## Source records
..........

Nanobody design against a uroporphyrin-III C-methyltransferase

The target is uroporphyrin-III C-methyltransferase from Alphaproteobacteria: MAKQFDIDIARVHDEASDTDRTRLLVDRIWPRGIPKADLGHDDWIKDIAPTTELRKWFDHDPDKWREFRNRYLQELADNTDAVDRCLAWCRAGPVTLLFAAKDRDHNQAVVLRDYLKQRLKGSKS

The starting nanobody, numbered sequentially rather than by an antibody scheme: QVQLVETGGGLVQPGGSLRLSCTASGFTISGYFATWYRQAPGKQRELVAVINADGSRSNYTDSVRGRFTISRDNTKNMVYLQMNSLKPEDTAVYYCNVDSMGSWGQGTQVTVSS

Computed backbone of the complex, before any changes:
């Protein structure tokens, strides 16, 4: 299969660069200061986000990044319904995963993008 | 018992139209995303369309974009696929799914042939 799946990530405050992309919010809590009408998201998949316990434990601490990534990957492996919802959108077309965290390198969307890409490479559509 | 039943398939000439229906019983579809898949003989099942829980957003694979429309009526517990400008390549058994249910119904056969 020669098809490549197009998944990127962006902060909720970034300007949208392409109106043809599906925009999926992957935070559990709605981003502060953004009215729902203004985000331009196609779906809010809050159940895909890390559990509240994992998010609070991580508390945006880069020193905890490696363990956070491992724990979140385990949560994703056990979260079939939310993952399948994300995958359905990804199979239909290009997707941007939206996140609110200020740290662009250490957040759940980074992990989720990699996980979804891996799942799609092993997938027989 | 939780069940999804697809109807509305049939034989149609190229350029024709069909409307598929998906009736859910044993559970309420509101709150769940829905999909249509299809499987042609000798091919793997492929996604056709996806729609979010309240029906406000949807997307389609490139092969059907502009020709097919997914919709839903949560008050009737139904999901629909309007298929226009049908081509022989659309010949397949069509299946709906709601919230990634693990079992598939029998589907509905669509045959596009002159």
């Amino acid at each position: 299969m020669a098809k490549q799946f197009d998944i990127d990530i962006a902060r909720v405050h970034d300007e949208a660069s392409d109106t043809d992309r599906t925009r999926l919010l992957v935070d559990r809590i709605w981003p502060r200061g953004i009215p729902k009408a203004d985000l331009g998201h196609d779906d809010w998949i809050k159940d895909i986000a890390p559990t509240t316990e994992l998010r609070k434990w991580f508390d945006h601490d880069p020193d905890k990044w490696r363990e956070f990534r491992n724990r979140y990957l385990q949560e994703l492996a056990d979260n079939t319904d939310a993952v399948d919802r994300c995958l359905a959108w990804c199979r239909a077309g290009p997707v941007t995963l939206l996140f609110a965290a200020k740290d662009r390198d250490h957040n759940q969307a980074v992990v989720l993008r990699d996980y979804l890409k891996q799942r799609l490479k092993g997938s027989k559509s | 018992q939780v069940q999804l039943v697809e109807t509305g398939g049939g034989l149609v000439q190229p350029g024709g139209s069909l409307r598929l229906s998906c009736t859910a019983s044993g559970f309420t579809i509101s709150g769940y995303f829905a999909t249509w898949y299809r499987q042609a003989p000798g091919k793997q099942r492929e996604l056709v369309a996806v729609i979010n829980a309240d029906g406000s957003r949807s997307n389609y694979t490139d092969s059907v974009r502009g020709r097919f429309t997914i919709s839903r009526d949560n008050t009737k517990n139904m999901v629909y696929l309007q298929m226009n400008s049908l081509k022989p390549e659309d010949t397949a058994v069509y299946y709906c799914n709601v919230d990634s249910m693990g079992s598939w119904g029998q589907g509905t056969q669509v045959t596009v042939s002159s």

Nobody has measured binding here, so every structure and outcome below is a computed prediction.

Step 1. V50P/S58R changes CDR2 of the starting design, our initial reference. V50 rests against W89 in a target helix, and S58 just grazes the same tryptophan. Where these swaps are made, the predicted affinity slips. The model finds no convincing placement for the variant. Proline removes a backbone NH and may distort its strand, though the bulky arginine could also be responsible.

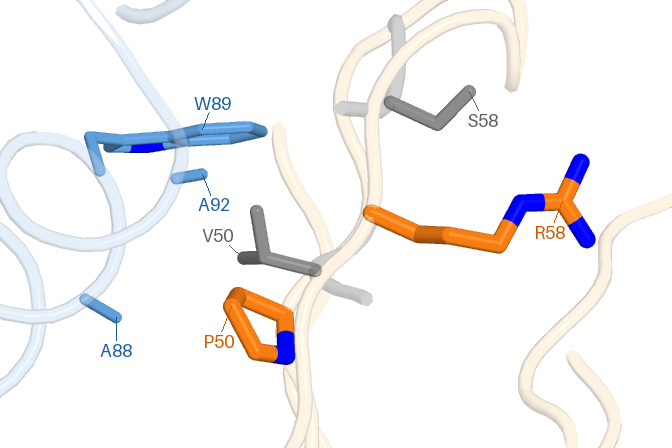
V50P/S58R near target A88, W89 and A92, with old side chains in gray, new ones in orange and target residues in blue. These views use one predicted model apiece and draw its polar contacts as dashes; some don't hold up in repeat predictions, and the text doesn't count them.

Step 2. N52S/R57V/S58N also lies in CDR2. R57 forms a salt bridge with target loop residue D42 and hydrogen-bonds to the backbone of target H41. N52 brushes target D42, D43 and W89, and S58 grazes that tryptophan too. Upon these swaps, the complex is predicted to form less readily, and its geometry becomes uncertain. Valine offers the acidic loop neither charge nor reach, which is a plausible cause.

..........

## Work instructions
Each line above that includes "methyltransferase" should be shown.

## Output of the task
Nanobody design against a uroporphyrin-III C-methyltransferase
The target is uroporphyrin-III C-methyltransferase from Alphaproteobacteria: MAKQFDIDIARVHDEASDTDRTRLLVDRIWPRGIPKADLGHDDWIKDIAPTTELRKWFDHDPDKWREFRNRYLQELADNTDAVDRCLAWCRAGPVTLLFAAKDRDHNQAVVLRDYLKQRLKGSKS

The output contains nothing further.